(Dataset excerpts)
:::

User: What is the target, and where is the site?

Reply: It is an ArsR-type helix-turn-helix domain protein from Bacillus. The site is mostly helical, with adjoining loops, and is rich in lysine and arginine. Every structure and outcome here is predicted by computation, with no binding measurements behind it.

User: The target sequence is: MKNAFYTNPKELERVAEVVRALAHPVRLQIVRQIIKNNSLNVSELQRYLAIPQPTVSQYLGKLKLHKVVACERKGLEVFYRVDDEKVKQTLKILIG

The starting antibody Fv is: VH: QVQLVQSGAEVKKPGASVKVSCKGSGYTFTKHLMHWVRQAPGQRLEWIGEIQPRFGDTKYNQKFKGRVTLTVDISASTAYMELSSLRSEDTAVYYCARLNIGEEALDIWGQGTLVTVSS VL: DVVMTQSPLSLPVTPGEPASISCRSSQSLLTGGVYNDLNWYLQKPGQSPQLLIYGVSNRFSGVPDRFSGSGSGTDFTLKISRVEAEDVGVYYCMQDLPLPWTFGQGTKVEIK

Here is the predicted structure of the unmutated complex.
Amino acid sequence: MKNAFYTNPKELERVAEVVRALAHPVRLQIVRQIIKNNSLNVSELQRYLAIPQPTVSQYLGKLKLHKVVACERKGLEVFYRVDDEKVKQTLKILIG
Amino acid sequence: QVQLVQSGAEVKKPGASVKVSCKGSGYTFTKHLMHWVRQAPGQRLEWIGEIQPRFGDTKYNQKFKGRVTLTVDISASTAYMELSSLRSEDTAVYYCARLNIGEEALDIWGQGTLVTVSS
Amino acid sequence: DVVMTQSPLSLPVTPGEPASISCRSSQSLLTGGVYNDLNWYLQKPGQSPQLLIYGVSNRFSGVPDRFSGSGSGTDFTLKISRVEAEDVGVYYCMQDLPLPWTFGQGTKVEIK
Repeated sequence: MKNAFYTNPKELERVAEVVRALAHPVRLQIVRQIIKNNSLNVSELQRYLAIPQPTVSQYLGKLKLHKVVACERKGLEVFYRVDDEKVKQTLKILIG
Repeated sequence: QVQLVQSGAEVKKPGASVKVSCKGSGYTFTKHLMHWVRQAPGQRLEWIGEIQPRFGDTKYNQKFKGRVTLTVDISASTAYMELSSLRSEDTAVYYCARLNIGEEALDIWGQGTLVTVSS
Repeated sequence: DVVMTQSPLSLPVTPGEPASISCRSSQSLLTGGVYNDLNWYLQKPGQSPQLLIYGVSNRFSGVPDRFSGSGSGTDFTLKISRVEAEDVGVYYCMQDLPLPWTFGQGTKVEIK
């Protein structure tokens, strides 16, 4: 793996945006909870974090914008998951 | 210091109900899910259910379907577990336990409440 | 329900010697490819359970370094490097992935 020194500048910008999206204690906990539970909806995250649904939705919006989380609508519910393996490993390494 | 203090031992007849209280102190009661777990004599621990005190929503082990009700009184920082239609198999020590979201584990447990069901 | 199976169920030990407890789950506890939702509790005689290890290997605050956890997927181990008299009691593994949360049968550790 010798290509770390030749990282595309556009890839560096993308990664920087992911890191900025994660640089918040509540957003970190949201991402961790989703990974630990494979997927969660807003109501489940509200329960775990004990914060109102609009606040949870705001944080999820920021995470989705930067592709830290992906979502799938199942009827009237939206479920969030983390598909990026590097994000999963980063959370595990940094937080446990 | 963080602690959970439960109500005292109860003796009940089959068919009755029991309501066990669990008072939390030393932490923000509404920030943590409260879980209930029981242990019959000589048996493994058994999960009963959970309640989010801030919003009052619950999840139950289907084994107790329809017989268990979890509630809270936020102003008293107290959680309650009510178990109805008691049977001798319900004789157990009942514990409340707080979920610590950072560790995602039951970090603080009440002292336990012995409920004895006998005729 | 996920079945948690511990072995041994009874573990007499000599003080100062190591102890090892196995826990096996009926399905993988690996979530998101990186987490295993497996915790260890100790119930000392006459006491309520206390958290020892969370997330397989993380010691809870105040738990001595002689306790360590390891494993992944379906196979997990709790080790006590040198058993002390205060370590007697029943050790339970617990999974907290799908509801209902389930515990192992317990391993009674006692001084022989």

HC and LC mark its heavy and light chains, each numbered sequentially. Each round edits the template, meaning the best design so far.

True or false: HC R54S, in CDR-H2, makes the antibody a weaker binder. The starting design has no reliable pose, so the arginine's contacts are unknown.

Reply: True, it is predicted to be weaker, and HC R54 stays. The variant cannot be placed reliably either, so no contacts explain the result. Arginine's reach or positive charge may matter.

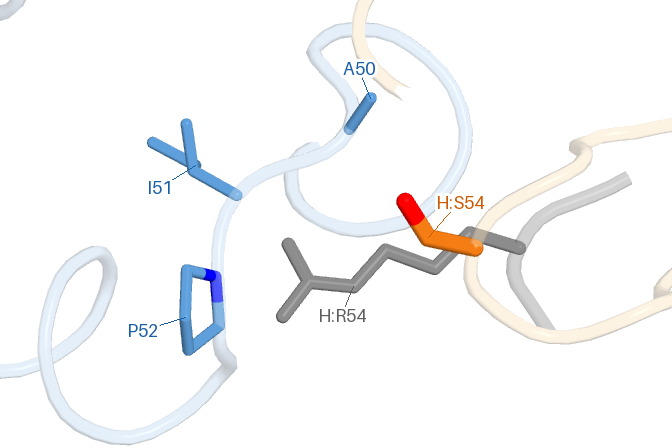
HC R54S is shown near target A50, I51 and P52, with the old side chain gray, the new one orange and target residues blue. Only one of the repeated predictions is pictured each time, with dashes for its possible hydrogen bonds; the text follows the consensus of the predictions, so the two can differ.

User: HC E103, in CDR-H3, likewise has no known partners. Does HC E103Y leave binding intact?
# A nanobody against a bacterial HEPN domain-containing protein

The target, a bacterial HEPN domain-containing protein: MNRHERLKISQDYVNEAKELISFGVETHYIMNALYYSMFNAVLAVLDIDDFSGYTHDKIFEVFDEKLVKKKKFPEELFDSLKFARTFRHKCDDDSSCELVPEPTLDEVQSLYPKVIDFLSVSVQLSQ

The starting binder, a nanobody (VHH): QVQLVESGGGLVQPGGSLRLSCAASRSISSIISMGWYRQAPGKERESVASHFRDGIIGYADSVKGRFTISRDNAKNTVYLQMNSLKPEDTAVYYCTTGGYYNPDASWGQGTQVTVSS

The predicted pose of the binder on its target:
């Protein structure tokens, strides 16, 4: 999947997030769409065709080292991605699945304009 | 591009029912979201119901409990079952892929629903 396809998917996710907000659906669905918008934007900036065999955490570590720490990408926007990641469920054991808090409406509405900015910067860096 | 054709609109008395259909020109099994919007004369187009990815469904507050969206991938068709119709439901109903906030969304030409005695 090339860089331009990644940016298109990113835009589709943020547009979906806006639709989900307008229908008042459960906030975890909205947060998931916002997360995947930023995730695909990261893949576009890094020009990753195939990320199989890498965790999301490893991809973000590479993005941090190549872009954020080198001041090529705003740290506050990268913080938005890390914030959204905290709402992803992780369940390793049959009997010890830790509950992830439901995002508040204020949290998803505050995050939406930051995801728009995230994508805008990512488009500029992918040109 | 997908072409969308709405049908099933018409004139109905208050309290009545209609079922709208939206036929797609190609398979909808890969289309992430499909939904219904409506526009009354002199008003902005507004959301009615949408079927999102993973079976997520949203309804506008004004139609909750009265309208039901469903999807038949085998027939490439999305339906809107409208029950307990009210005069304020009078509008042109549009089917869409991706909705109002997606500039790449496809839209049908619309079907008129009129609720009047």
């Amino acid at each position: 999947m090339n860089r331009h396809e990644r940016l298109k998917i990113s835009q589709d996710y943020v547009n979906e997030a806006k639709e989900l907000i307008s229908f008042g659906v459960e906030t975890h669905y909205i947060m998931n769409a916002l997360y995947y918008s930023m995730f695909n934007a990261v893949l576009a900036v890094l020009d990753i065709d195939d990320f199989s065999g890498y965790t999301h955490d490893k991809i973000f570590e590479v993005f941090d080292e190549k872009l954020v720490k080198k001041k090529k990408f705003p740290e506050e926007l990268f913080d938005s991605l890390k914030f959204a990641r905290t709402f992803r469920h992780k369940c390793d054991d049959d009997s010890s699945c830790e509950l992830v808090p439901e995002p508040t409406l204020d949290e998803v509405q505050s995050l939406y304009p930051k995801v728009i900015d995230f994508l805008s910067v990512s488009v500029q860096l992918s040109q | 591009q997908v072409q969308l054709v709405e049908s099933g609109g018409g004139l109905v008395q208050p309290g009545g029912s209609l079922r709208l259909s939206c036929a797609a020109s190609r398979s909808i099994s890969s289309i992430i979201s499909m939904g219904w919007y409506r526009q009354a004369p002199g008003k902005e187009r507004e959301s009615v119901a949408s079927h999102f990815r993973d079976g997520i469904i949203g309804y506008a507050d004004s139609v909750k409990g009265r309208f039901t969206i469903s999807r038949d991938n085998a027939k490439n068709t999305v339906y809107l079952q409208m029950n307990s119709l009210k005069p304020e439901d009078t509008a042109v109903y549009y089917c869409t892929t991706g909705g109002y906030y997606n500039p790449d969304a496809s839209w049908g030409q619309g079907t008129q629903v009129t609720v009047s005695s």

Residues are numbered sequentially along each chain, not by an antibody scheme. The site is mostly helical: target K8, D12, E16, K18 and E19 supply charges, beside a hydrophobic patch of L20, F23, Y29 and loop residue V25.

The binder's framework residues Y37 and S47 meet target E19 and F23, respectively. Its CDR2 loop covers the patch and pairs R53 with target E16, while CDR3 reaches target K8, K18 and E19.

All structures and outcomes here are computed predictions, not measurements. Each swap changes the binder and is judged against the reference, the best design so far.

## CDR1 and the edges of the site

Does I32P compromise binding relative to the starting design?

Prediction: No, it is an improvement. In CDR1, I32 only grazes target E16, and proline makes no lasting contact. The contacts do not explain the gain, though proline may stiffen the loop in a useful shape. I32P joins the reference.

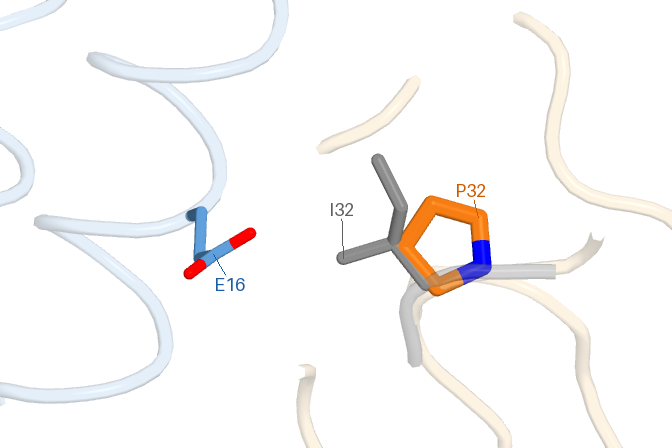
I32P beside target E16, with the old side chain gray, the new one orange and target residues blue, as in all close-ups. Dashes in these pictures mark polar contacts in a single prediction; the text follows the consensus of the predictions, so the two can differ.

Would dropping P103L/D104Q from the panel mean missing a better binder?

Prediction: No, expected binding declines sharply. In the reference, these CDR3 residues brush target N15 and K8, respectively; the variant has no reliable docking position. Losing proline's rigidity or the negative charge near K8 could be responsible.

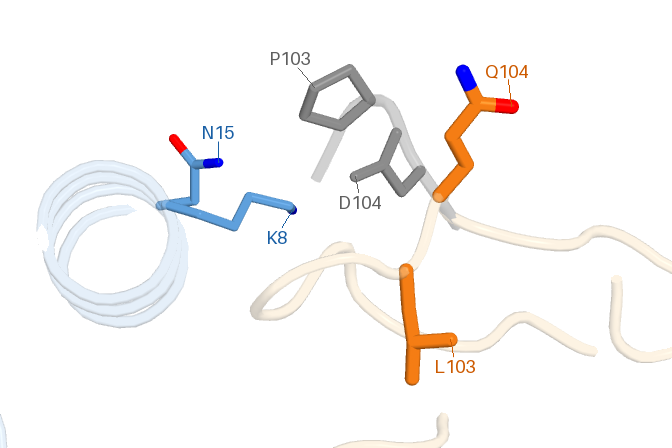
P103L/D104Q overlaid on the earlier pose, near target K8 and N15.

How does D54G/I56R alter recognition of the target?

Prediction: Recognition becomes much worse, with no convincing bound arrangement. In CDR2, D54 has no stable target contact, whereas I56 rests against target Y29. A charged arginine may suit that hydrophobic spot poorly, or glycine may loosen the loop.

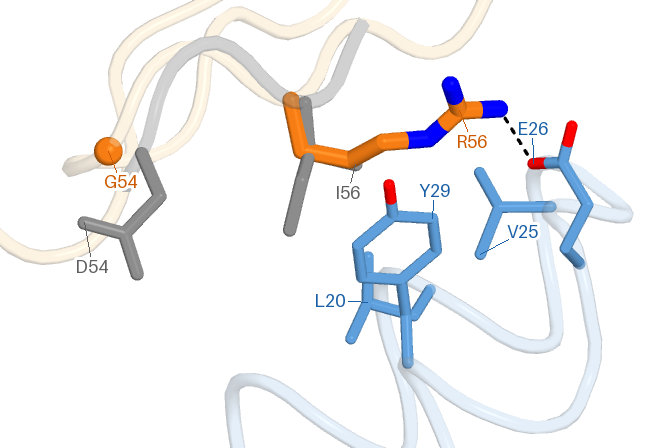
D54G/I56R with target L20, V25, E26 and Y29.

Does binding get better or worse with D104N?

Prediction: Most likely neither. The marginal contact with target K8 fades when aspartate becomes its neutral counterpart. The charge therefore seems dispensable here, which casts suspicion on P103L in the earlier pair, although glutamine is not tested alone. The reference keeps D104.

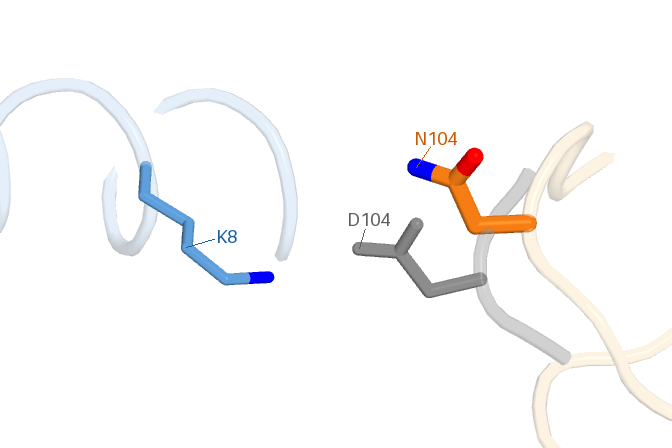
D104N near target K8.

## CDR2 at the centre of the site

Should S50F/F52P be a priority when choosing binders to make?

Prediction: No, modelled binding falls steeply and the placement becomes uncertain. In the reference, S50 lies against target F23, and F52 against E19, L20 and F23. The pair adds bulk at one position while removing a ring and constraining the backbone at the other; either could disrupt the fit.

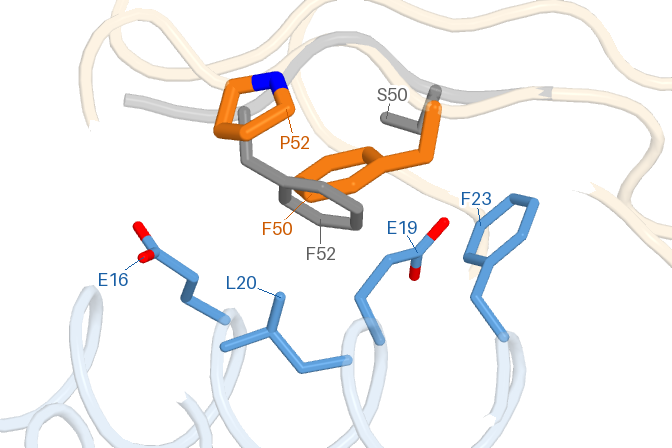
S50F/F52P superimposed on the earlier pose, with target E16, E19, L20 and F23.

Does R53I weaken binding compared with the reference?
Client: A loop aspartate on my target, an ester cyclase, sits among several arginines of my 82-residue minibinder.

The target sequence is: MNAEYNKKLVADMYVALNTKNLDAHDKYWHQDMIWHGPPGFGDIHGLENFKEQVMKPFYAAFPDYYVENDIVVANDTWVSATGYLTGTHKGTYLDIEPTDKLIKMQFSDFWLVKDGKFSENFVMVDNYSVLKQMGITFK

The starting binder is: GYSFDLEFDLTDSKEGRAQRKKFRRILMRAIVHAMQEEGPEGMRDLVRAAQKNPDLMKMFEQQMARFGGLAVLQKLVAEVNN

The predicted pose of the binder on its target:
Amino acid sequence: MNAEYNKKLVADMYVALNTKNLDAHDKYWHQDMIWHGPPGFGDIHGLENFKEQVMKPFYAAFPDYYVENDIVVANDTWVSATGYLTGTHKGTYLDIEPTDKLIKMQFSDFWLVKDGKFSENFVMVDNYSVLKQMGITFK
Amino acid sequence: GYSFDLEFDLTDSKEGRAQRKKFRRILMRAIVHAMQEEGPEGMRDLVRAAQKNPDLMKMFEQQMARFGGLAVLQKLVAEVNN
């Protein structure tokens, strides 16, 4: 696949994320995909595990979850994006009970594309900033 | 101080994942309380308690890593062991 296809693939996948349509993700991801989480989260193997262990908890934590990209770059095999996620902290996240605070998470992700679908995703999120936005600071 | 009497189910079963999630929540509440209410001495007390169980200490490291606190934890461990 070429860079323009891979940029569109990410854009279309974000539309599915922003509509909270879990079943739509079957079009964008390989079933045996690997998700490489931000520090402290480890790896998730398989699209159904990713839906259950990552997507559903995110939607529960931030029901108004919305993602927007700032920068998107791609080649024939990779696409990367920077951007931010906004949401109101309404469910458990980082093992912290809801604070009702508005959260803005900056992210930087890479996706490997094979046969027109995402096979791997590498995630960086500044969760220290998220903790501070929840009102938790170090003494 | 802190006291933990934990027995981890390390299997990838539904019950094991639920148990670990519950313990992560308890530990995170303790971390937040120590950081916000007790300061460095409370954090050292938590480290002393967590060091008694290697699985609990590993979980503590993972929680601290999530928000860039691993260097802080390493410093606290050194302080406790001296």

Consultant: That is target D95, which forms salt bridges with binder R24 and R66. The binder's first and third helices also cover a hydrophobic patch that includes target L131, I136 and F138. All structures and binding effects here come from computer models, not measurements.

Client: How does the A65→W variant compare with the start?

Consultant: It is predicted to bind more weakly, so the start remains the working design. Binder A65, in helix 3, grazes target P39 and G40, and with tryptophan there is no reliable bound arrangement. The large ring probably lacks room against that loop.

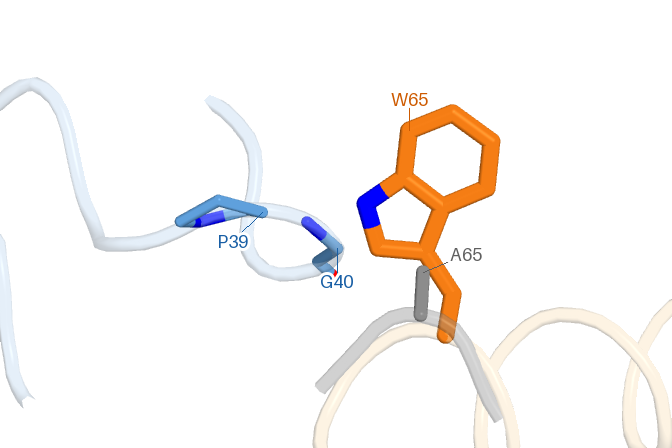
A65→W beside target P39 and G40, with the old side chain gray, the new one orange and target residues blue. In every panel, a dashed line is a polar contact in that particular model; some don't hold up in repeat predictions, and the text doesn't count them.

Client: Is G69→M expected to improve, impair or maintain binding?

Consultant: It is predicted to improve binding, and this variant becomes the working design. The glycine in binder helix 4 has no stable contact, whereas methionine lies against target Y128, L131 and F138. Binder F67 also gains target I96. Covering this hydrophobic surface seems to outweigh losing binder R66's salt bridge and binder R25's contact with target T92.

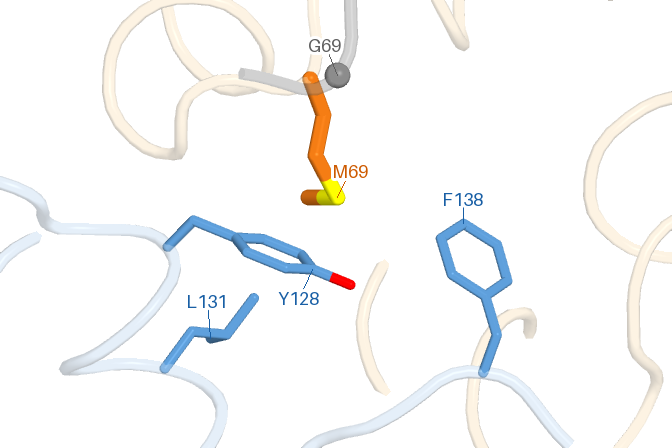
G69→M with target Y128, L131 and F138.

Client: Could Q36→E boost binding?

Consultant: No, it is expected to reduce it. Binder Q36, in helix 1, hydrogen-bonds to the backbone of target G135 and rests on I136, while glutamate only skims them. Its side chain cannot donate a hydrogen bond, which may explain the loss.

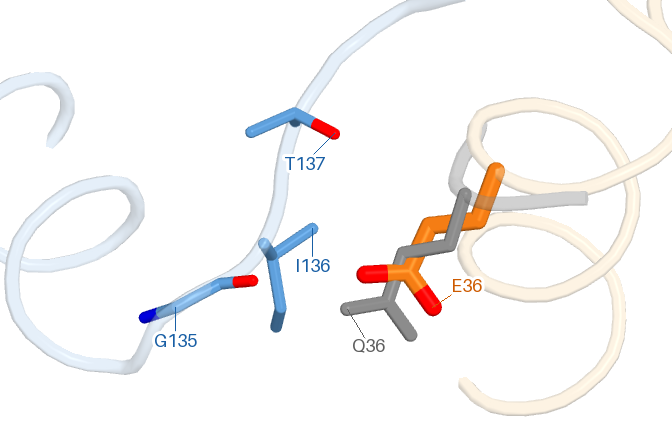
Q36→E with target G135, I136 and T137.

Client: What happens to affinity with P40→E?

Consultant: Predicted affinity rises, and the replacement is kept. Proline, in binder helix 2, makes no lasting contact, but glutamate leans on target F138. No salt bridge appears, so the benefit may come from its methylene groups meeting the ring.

:::

EXERCISE PROMPT: Among the records above, extract exactly the lines from the line with "Does binding get better or worse with D104N?" to the line with "Prediction: Most likely", both lines included, and leave out the rest.

SOLUTION FOR THIS EXERCISE:
Does binding get better or worse with D104N?

Prediction: Most likely neither. The marginal contact with target K8 fades when aspartate becomes its neutral counterpart. The charge therefore seems dispensable here, which casts suspicion on P103L in the earlier pair, although glutamine is not tested alone. The reference keeps D104.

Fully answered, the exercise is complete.